我们也可以帮助孩子拓宽他的支持网络。鼓励他参加一两个真正的社团,不是为简历添彩,而是去寻找志趣相投的伙伴。邀请他的朋友来家里玩,在轻松的氛围里观察他们的互动。有时,仅仅知道“我不是一个人”,就能抵御大量的孤独感。
更重要的是亲子关系本身。我们是否在孩子心中,塑造了一个“可以求助”的形象?当我们自己遇到工作难题时,是否愿意和孩子分享?让他看到,求助不是软弱,协作才是智慧。
我想分享一个转变。曾经,我把小宇的厌学视为一个亟待解决的“问题”。我寻找方法,制定计划,督促执行,像一个项目经理。我疲惫,他也抗拒。
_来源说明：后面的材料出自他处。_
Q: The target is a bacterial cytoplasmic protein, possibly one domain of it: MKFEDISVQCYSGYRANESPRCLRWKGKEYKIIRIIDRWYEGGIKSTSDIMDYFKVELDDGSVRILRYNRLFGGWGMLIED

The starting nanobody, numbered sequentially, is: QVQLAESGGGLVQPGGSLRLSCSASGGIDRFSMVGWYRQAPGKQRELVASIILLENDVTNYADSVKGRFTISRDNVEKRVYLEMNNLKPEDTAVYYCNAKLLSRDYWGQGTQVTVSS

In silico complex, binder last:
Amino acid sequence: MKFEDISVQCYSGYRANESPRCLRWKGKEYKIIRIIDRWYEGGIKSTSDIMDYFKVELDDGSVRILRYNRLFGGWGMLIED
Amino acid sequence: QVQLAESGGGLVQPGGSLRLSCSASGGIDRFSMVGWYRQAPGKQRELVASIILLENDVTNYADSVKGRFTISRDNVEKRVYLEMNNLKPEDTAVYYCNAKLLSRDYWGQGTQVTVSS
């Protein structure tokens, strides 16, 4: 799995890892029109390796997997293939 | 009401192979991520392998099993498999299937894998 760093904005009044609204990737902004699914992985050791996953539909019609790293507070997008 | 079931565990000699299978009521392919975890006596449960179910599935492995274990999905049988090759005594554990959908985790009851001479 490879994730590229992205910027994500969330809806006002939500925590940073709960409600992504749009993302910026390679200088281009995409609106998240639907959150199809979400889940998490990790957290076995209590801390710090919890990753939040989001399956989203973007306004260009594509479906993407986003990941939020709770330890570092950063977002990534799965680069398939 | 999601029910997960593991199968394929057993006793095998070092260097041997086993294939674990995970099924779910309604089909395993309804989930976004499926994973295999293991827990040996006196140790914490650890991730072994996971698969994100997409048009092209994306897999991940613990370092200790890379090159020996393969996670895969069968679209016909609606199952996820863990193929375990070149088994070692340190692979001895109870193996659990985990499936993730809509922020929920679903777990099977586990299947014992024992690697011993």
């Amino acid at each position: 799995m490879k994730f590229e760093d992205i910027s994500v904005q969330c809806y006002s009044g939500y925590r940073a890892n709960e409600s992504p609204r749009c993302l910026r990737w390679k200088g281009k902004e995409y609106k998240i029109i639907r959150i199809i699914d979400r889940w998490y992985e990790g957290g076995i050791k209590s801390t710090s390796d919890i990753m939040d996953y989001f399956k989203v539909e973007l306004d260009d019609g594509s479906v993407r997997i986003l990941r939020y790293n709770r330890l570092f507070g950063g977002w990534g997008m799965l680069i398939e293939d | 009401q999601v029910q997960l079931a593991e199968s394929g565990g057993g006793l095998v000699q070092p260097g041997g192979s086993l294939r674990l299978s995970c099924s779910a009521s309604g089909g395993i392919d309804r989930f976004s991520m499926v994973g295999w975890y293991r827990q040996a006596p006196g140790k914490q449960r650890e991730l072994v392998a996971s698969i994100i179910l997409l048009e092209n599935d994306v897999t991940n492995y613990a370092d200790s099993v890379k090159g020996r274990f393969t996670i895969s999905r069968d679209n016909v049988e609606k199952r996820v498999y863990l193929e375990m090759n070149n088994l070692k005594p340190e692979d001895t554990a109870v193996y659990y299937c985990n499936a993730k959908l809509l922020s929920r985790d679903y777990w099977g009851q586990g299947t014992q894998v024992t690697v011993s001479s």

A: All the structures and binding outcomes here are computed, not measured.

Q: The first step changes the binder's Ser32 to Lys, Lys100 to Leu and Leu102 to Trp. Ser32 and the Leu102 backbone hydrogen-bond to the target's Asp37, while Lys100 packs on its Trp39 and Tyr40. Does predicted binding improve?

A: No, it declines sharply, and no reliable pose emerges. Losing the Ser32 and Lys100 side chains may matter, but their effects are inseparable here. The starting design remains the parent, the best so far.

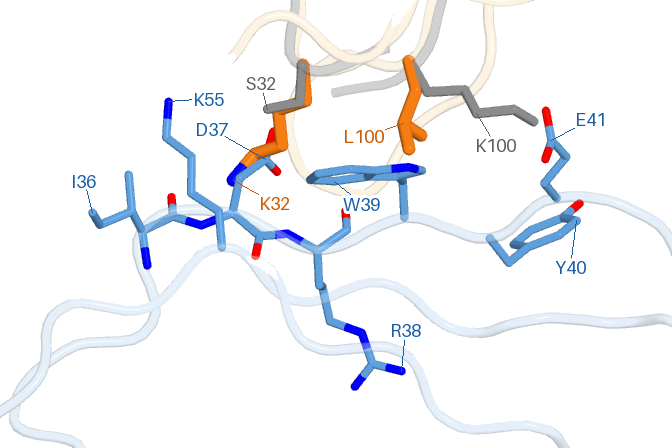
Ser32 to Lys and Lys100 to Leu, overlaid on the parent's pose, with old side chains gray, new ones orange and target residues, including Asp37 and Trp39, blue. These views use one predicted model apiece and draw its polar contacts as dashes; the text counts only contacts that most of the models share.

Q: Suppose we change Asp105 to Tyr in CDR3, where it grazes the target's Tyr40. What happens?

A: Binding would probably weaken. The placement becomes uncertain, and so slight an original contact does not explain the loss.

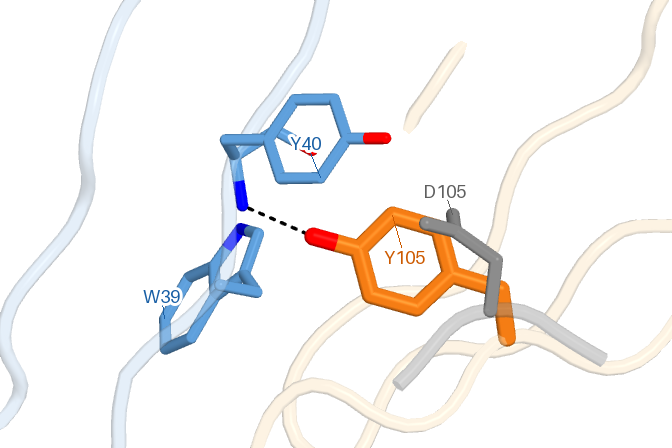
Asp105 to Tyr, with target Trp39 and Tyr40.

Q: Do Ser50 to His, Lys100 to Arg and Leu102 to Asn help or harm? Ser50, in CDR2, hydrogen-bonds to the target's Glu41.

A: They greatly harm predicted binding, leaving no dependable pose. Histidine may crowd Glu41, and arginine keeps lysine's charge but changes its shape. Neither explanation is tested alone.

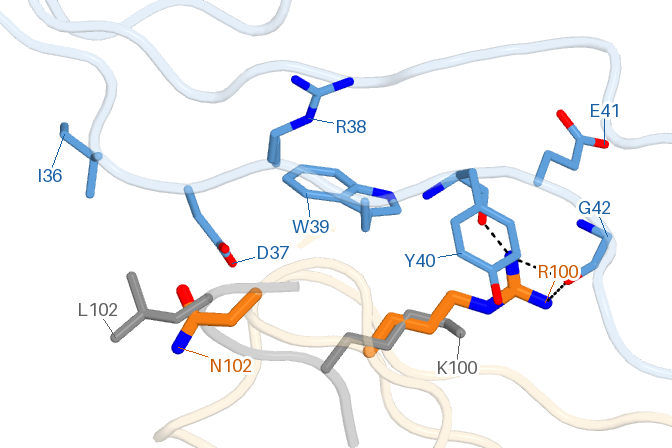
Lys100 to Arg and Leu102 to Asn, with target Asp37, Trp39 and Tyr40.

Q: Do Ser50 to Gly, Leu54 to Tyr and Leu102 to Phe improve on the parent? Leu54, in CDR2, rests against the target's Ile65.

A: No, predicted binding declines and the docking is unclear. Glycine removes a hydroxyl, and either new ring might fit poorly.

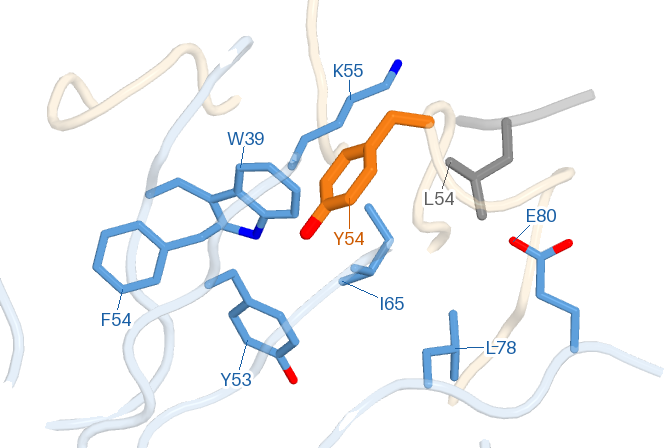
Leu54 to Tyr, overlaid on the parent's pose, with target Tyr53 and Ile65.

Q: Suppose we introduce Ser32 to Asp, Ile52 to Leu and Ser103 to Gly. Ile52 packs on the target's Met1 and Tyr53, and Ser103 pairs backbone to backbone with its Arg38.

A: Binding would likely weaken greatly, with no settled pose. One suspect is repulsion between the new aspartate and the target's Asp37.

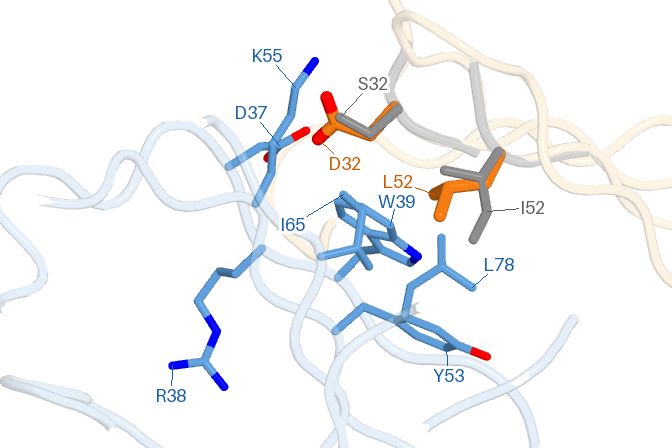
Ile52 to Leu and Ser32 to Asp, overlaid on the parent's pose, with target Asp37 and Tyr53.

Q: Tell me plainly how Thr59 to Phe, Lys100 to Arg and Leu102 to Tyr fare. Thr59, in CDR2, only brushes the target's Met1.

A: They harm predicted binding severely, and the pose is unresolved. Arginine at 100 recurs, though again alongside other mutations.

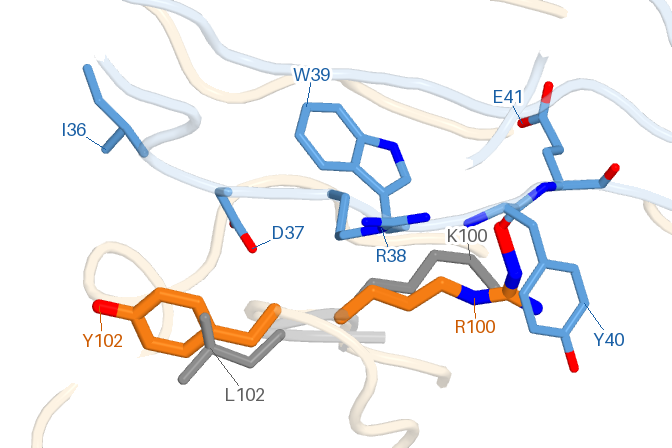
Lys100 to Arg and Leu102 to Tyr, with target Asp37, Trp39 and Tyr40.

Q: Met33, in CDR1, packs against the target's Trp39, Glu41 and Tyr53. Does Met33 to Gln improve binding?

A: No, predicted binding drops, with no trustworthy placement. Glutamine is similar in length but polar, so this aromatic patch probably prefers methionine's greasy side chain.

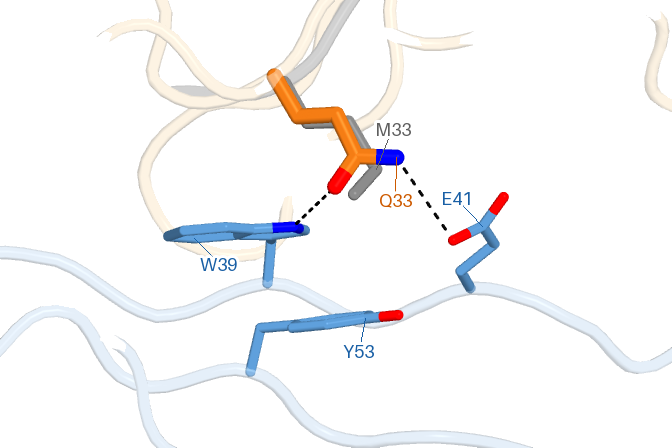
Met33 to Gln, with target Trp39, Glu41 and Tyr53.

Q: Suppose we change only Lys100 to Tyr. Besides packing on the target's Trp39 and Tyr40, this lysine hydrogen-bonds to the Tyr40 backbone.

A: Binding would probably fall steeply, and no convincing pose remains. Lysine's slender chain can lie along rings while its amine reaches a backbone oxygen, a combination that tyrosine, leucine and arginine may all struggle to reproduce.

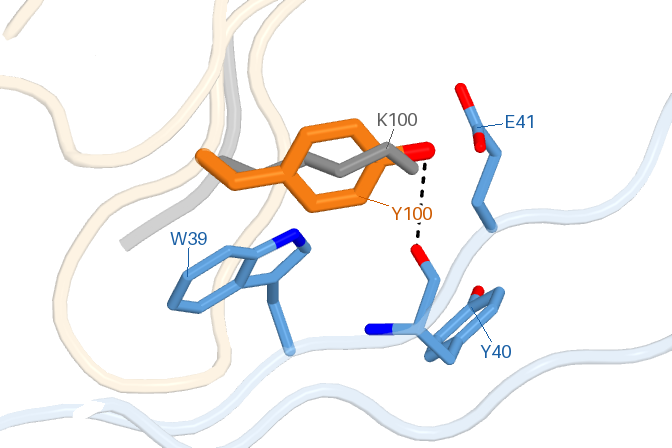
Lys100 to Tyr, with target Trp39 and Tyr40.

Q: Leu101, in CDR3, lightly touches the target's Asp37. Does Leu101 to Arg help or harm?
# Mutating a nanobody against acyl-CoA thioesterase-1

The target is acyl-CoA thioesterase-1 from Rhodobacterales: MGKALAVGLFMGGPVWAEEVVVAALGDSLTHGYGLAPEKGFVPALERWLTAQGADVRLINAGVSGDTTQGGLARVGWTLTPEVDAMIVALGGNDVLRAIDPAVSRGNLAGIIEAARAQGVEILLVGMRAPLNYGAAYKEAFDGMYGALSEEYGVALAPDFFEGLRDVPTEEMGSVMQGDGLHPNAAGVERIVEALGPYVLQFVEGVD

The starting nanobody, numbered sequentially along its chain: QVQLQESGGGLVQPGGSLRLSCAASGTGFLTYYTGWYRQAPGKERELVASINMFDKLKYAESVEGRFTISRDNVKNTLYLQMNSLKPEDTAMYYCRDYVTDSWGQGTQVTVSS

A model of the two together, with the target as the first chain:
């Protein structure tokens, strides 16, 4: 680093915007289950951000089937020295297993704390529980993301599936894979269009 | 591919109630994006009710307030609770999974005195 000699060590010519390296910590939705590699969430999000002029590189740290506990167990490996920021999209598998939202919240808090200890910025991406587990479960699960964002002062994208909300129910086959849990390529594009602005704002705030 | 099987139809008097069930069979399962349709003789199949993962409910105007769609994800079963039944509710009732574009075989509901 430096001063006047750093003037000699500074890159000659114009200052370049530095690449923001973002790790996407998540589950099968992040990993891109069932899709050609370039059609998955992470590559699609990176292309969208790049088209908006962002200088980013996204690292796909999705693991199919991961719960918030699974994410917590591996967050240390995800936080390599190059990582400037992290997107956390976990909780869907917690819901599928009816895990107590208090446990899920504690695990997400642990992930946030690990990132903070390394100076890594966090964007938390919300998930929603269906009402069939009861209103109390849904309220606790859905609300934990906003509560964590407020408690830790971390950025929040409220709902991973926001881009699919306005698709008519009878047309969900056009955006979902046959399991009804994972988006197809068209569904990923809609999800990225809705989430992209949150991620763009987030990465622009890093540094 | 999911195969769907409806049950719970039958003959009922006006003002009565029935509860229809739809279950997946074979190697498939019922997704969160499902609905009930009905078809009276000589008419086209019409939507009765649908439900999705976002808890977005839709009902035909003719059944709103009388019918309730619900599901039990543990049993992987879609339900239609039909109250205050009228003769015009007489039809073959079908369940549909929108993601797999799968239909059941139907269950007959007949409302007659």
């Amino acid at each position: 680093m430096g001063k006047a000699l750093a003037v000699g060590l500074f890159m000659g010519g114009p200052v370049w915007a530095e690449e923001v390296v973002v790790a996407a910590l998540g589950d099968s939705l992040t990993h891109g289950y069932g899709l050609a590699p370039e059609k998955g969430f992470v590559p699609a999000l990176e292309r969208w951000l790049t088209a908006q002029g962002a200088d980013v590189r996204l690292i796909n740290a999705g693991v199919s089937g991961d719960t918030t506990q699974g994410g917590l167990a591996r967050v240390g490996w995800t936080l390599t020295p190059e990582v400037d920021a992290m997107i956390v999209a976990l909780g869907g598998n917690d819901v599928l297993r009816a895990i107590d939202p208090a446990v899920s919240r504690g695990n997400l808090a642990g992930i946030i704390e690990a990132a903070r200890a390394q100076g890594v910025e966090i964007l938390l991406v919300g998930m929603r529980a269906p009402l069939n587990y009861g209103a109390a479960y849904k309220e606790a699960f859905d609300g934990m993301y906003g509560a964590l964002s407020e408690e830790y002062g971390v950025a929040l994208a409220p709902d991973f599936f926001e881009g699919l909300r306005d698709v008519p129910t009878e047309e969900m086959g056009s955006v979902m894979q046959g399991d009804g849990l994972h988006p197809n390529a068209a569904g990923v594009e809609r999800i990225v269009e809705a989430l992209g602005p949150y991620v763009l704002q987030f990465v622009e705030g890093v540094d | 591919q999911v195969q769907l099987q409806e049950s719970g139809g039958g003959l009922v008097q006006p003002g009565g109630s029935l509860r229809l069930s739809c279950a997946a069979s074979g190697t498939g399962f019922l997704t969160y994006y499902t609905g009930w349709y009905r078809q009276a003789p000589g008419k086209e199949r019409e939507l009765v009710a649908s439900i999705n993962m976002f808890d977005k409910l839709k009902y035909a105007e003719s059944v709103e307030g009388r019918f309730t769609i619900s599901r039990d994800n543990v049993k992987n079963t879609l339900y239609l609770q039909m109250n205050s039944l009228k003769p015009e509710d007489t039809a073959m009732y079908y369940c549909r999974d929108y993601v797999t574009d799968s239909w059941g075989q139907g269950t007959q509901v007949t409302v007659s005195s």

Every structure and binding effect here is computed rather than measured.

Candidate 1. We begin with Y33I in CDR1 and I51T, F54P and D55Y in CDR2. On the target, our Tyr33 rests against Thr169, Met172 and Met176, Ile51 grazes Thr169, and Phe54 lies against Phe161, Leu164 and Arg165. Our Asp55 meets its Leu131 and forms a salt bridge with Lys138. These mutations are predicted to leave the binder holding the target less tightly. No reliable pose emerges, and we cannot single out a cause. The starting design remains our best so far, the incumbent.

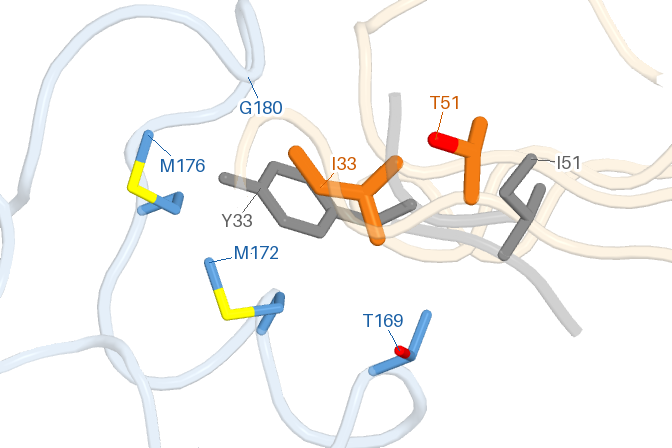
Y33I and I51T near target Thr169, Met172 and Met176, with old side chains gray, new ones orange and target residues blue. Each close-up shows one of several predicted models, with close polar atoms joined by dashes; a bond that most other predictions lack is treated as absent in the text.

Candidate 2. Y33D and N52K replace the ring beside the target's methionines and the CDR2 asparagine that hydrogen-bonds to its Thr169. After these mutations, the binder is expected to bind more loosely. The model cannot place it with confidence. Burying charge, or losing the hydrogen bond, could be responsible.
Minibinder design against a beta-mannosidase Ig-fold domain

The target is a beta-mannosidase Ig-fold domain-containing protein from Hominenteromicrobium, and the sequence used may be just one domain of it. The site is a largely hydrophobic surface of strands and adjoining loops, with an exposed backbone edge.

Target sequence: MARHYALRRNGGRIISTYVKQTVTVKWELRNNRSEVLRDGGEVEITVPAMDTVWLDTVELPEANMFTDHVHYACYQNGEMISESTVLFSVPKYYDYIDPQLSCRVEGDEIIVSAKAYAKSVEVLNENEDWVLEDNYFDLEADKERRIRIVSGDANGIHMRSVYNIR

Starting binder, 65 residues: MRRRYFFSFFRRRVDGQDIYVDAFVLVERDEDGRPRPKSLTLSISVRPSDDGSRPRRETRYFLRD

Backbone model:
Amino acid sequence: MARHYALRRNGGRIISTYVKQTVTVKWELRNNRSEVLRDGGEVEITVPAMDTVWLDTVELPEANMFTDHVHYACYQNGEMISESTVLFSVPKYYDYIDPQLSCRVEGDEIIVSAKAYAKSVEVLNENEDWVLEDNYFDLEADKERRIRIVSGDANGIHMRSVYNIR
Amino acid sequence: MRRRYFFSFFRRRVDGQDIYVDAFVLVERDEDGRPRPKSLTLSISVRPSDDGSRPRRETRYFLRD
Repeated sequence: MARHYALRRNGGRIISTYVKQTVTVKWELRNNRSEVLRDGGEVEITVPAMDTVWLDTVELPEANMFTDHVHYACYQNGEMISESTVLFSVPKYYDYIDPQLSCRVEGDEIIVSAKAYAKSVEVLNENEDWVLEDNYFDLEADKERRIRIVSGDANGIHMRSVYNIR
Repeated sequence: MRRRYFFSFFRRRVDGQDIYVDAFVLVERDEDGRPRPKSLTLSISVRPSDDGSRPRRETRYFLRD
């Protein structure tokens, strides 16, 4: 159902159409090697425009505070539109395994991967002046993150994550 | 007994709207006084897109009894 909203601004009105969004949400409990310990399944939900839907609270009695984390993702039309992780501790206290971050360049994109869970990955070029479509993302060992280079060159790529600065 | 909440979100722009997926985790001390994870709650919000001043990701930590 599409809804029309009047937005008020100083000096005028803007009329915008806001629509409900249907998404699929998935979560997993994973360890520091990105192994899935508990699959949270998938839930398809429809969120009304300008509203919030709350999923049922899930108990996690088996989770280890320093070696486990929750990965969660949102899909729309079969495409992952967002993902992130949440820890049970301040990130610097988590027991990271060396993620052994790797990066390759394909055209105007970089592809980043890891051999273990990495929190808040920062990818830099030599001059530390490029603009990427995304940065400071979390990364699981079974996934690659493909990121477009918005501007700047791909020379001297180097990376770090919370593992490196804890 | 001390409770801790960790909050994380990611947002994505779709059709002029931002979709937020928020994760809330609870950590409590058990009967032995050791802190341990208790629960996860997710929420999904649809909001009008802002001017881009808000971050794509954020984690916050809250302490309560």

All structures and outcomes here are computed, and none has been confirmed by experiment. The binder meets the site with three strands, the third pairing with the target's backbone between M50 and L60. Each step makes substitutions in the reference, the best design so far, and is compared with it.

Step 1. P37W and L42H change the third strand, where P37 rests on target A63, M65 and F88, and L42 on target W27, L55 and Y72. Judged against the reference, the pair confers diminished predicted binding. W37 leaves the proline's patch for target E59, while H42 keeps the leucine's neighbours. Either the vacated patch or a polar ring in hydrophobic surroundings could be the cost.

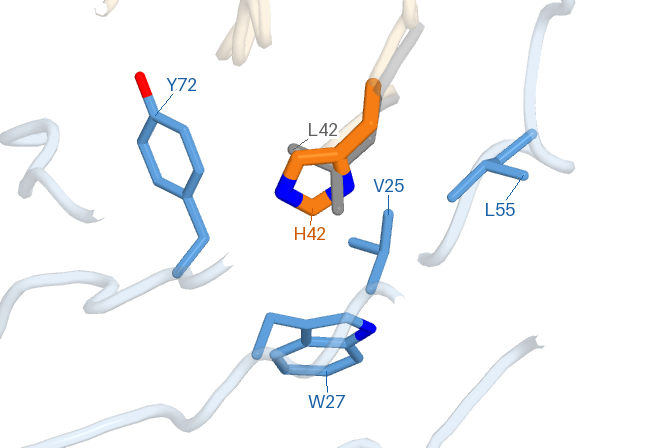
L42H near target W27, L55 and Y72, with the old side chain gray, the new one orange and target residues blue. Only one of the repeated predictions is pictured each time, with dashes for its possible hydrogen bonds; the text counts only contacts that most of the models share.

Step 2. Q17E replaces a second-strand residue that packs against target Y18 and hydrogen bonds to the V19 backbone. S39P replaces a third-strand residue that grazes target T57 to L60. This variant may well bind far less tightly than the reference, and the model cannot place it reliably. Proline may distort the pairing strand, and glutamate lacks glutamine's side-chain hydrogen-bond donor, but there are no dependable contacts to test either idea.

后来我明白了,厌学不是项目,而是孩子成长过程的一段崎岖路。我不是项目经理,而是同行的旅伴。我的任务不是把他快速拖出这段路,而是陪他一起走,让他知道这段路不孤单,而且路旁也有风景。
这个过程里,我放下了“必须立刻返校”的执念。在情况最糟的那两周,我们请了假。白天,他自学落下的课程;下午,我们一起爬山、逛博物馆、做简单的饭菜。晚上,我们会聊些漫无边际的话题:宇宙的尽头,时间的本质,他未来想设计一款什么样的游戏。
神奇的是,当学习的压力被暂时移开,他反而开始主动提及学校的事,分析自己哪些科目其实有兴趣,只是被考试吓退了。当他重新背上书包的那天,他说:“妈,我还是有点怕,但我觉得我能试试。”
这件事教会我,教育不是一场由我们发号施令的战争,而是一条我们与孩子并肩行走的长路。路上会有迷雾,会有坎坷,会有他想坐下不走的时刻。我们能做的,是握紧他的手,告诉他方向,也给他停留和休息的权利。
点亮一盏灯,本身就需要漫长的耐心。而教育的全部秘密,或许就藏在这份耐心之中。